City, developer want plan for development area by Highway 101

A Bellevue developer and the City of Sequim look to optimize a plan for property formerly linked to Fred Meyer by U.S. Highway 101.

After Bell Creek Village, a 77-acre property east of North Sequim Avenue, failed to sell at auction in November 2016, business partners Mark Burrowes, a broker with John L. Scott, and developer Fred McConkey, exchanged ownership of the property with McConkey taking on ownership of three parcels at about 55 acres of the site closest to the highway.

Now, he and city officials are looking to find the best development fit through a state grant.

Sequim city councilors unanimously approved $5,000 on Feb. 27, to put toward a $50,000 matching grant from the Department of Commerce’s Community Economic Revitalization Board for an economic feasibility study and market analysis of the property.

Funds would pay for a planning consultant to provide information on the best fit for new development and address site challenges for a sub-area plan.

If the city receives the grant, McConkey would put $13,000 toward the study, too.

City staff are scheduled to select a planner by March 21 to meet the March 27 grant deadline with an award announcement in mid-May.

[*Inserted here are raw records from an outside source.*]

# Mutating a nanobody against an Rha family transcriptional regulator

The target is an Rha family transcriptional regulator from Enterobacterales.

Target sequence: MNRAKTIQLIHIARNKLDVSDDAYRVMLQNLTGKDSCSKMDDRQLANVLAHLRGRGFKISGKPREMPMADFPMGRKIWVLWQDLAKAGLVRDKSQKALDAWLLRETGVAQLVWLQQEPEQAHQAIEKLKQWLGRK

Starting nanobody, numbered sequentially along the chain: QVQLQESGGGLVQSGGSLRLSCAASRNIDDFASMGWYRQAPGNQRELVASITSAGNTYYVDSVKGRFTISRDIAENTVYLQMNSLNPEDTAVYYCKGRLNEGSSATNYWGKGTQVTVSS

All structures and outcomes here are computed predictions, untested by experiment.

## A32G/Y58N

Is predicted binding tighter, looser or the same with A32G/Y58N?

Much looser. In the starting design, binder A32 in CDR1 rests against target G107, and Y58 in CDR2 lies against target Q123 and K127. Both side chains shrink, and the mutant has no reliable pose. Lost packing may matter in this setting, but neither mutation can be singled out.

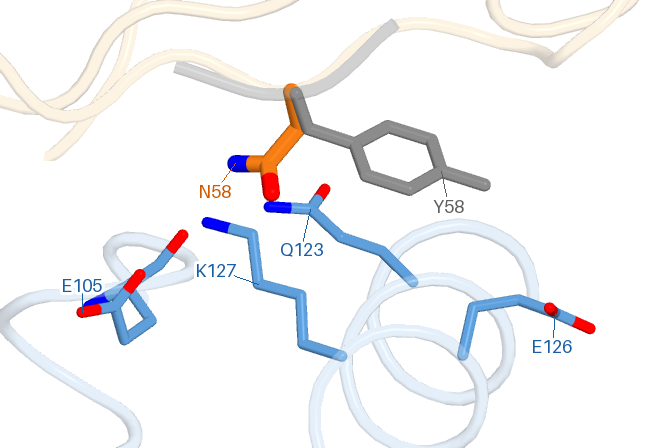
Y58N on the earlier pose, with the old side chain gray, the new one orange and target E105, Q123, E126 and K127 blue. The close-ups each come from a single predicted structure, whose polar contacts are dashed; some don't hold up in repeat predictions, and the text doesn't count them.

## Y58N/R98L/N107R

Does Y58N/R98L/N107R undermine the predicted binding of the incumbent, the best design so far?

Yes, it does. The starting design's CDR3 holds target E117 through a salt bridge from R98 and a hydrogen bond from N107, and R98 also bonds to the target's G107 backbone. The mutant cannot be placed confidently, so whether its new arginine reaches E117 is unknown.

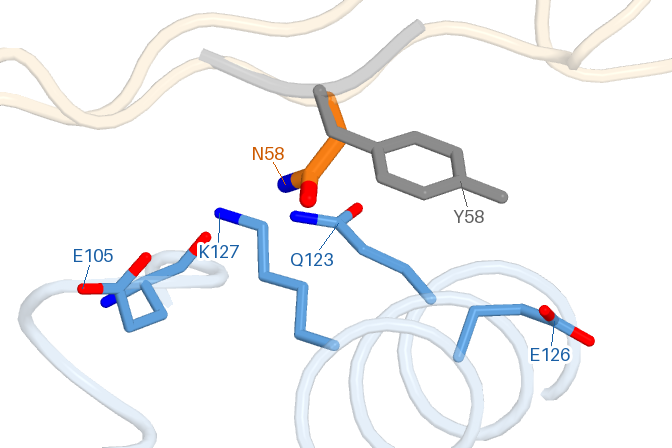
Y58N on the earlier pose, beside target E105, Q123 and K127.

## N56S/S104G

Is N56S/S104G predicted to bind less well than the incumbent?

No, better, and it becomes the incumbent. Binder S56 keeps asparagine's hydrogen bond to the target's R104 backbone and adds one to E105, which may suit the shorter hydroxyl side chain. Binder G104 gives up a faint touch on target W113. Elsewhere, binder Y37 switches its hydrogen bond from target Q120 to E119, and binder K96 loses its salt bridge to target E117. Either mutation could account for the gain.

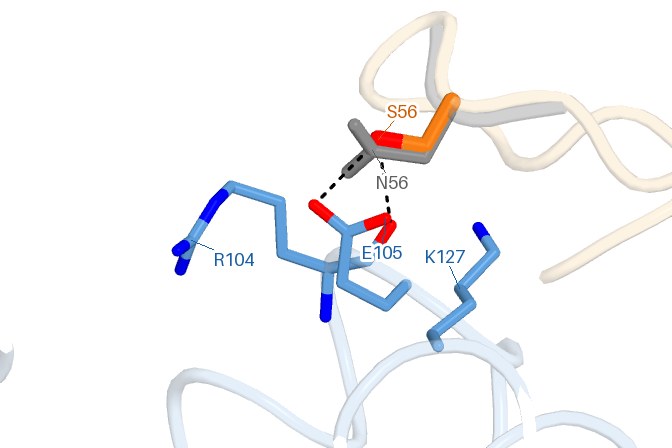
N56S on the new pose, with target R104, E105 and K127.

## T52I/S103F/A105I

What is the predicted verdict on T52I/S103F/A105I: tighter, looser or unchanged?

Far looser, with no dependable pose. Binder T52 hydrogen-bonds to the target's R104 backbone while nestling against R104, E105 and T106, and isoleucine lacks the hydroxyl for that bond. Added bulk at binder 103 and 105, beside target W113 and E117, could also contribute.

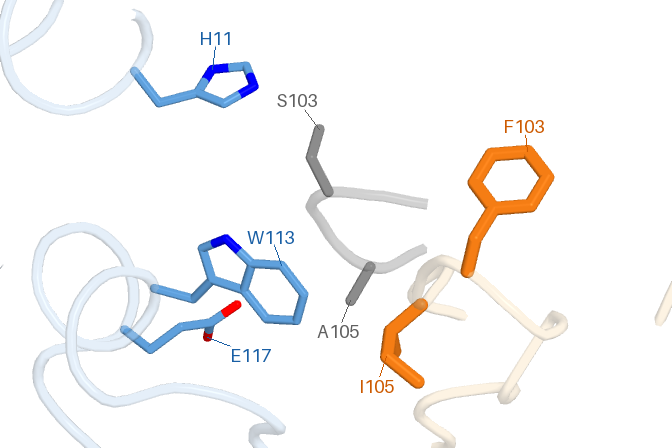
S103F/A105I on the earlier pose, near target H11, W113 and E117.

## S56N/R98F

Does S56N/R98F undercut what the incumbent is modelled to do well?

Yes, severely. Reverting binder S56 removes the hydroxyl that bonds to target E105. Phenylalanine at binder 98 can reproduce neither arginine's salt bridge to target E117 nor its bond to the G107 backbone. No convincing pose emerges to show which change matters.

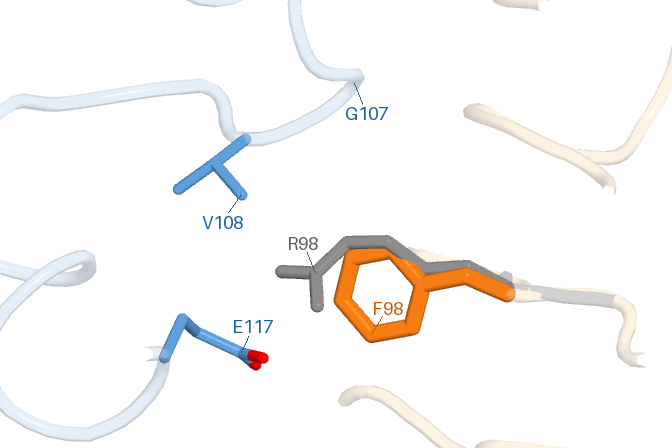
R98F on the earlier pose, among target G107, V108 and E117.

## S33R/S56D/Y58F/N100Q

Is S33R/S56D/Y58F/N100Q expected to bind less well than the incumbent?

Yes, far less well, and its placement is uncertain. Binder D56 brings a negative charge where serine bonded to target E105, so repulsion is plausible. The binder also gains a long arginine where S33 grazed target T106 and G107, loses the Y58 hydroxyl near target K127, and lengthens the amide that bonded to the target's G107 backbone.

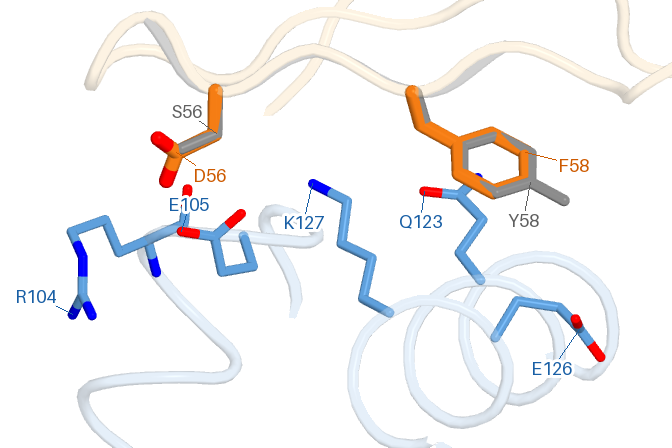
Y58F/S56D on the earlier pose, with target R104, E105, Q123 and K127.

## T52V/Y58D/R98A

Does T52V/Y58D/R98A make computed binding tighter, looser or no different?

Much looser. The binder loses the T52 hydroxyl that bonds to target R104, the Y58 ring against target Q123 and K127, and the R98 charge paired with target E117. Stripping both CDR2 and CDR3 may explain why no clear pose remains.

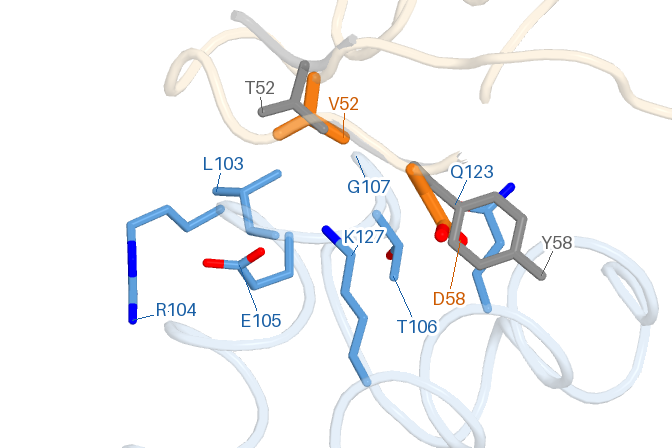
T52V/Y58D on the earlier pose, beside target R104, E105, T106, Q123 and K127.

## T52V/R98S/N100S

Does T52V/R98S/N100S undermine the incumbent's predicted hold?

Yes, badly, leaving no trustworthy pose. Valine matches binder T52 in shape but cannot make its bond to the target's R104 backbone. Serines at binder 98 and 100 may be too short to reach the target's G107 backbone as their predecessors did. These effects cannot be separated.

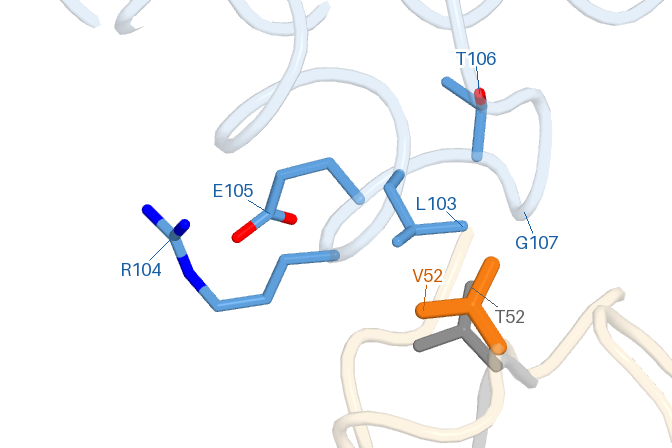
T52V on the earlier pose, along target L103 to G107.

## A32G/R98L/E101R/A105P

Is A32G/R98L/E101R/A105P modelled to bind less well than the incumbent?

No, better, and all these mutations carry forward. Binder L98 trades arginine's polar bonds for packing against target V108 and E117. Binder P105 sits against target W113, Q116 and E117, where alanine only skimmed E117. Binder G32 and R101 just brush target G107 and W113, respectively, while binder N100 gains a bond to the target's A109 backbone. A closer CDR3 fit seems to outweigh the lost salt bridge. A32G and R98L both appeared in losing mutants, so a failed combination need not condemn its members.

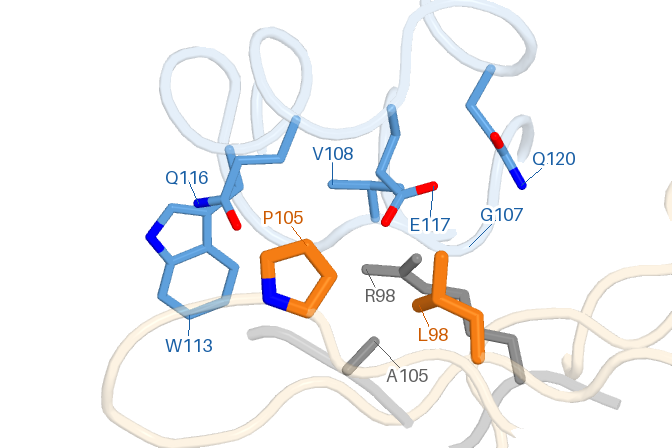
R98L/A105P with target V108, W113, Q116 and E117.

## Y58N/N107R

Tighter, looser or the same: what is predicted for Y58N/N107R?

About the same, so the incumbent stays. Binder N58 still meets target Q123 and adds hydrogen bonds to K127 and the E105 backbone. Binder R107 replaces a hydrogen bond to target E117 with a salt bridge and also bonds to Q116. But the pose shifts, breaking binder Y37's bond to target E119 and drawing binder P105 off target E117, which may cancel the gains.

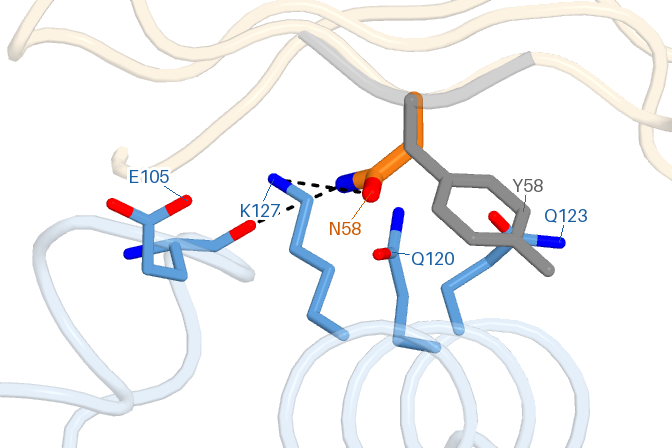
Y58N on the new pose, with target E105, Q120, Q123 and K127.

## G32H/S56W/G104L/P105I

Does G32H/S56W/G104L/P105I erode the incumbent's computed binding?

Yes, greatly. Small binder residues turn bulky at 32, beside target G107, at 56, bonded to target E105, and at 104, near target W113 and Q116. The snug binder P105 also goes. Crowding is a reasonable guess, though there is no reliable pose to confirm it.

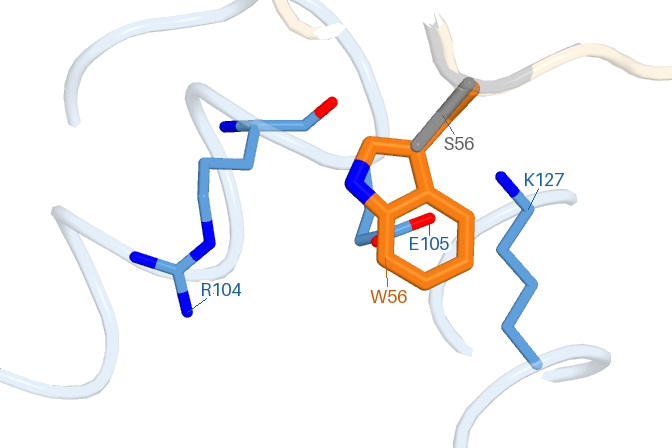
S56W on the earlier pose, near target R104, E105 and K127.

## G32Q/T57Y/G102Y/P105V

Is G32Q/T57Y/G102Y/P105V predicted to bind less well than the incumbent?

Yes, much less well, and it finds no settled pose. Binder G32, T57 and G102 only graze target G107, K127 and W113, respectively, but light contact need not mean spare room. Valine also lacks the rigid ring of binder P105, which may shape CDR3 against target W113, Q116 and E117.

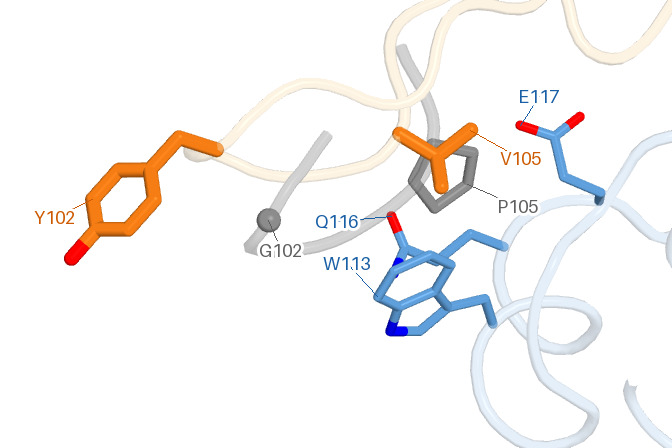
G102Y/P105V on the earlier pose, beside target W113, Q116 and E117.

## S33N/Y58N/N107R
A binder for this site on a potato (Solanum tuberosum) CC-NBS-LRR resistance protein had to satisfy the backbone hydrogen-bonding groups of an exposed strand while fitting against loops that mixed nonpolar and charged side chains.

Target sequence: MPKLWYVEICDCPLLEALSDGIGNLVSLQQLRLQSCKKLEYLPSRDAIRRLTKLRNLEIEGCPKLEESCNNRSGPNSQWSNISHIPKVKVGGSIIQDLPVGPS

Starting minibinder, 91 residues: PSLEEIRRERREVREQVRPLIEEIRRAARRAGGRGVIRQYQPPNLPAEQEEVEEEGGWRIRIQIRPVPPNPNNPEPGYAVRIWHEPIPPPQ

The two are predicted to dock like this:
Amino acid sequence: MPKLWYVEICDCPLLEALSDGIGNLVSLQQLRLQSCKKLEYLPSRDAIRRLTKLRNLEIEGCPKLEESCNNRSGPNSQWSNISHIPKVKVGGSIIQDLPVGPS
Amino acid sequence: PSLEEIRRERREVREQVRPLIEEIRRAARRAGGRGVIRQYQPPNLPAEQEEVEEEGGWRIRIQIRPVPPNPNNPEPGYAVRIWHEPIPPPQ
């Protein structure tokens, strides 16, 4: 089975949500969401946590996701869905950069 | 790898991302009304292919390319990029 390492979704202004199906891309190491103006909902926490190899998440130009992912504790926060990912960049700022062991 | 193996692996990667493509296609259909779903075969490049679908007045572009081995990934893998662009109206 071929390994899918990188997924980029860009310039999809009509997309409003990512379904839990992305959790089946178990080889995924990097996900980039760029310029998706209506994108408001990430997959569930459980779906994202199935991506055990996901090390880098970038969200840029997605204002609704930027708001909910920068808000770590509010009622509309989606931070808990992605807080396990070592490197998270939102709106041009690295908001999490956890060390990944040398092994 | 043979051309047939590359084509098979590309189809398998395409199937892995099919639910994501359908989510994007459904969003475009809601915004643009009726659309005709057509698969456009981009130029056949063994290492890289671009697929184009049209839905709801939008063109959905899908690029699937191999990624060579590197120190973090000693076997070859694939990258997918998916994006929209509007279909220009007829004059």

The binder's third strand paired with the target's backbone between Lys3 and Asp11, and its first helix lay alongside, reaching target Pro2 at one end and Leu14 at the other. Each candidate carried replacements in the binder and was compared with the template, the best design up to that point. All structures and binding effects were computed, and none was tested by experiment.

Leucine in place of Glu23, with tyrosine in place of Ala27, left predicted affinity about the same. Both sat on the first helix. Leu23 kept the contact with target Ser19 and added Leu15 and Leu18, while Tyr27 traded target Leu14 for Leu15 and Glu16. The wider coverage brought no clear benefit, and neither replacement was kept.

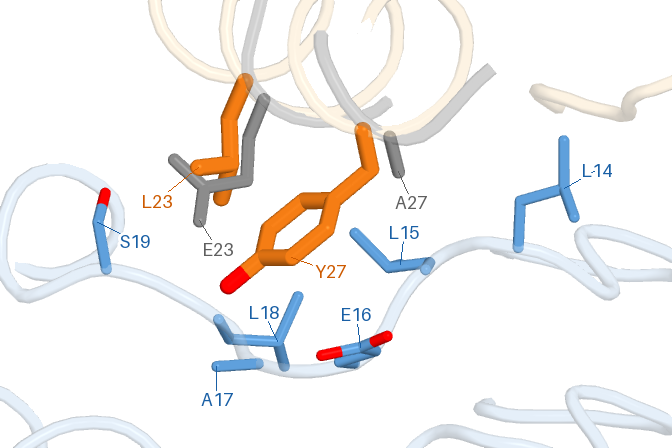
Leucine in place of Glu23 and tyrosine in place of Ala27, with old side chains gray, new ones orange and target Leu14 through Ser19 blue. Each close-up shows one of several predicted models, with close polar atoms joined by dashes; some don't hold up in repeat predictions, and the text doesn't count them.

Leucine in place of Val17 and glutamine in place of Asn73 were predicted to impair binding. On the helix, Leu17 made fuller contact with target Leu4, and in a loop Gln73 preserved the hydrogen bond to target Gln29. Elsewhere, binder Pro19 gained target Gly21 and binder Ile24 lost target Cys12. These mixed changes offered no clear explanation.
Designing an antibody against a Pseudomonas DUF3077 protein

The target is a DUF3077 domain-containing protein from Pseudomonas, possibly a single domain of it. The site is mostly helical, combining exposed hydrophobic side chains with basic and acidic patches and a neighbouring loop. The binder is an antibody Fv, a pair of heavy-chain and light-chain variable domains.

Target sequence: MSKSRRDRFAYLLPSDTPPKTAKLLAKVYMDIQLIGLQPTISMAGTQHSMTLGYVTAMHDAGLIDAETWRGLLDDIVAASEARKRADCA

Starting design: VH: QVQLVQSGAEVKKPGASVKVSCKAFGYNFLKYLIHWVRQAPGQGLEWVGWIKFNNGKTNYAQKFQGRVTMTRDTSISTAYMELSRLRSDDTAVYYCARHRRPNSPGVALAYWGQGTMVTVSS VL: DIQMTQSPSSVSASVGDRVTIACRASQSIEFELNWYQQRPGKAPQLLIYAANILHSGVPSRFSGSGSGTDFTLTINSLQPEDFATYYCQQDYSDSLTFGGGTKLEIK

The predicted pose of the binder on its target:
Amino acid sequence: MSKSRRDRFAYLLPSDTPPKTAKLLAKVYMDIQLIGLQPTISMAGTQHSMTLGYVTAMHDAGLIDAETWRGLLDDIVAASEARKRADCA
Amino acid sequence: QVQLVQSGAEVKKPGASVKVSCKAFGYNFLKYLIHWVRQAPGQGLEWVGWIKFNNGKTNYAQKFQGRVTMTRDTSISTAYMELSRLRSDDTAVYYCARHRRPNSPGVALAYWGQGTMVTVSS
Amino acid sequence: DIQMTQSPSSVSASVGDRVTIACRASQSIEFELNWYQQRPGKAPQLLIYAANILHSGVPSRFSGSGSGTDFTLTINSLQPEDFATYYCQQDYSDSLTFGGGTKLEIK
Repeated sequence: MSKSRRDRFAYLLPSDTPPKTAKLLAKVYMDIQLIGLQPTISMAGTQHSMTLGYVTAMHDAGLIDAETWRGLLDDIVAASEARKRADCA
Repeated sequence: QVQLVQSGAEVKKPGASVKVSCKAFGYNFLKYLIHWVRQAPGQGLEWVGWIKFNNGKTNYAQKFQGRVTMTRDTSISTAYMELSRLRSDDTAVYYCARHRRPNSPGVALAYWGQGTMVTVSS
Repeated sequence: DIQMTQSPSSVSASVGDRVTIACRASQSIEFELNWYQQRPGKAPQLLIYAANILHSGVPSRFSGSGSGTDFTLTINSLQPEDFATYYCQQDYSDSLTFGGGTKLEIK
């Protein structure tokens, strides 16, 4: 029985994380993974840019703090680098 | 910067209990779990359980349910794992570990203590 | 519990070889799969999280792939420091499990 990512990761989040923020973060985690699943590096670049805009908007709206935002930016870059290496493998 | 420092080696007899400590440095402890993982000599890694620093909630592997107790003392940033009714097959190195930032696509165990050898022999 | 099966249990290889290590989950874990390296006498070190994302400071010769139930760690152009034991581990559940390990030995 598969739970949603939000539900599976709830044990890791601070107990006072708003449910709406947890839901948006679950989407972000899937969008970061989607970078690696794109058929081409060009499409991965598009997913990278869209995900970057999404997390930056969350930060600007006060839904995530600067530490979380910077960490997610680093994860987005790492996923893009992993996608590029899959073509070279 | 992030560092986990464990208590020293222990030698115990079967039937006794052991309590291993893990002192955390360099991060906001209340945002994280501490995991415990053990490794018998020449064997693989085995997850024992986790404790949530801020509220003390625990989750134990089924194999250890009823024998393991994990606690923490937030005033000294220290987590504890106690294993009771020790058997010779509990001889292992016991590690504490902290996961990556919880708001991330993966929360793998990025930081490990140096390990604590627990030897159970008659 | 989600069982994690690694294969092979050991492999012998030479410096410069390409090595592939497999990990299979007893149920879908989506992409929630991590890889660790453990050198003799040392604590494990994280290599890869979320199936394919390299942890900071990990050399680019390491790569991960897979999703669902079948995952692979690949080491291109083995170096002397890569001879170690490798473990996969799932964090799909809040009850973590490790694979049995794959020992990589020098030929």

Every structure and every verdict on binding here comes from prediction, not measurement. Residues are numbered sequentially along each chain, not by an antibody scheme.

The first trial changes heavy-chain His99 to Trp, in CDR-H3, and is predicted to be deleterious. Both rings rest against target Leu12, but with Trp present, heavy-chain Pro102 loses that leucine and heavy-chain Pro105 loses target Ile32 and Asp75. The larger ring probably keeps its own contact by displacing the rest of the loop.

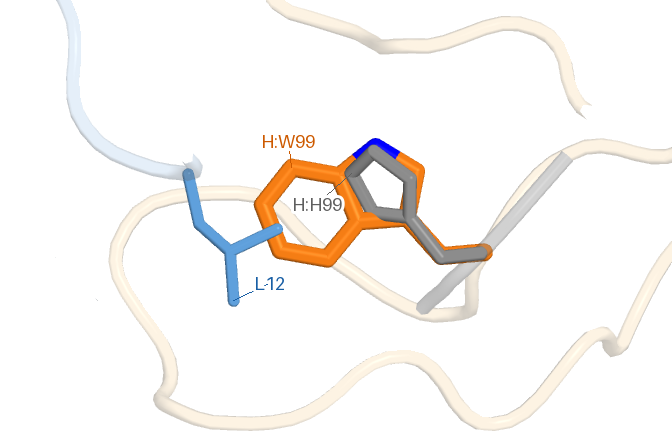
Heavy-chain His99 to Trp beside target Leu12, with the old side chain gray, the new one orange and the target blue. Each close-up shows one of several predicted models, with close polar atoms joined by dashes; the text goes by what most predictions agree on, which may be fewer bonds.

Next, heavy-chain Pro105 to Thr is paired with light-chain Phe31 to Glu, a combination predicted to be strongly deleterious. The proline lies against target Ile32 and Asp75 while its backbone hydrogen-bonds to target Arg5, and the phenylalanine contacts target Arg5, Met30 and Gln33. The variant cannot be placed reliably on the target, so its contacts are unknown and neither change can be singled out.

David Garlington, Sequim public works director, said adding a planner to the grant adds to the city’s chances.

Bell Creek Village is part of an Economic Opportunity Area, formerly known as a mixed-use zone.

City staff said these areas are “comprised of large, underdeveloped lands with access to U.S. Highway 101 and other infrastructure as venues to expand and diversify the city’s economic base and increase living-wage employment opportunities.”

The city has two proposed Economic Opportunity Areas through the Comprehensive Plan with the first at Bell Creek Village and a second east of North River Road comprising of about 85 acres.

Previously, city staff said possible options for these areas range from high-tech industry to an auto dealership to a college extension campus.

Garlington said grant requirements state the areas aren’t designated for retail development and must not promote gambling or take away from the existing job-base.

The planning consultant also would pinpoint challenges and possible solutions for the area’s issues such as handling the surrounding wetlands and Bell Creek and finding access to utilities and transportation.

However, in the request for consultants’ proposals city staff said they “believe this promising site could be a demonstration project for sustainable development in western Washington.”

Bell Creek Village has been in Burrowes’ family since the 1920s.

Fred Meyer often was reported as an anchor tenant for the proposed property but the capital committee for Kroger, Fred Meyer and QFC’s parent company, didn’t approve the project in 2004 because they didn’t want the two competing in Sequim.

Burrowes said the plan for the site was to have a little bit of everything.

Before the November auction, the property was last listed at $3.5 million and then at $1,860,000.

Burrowes is selling a portion of the property on his own.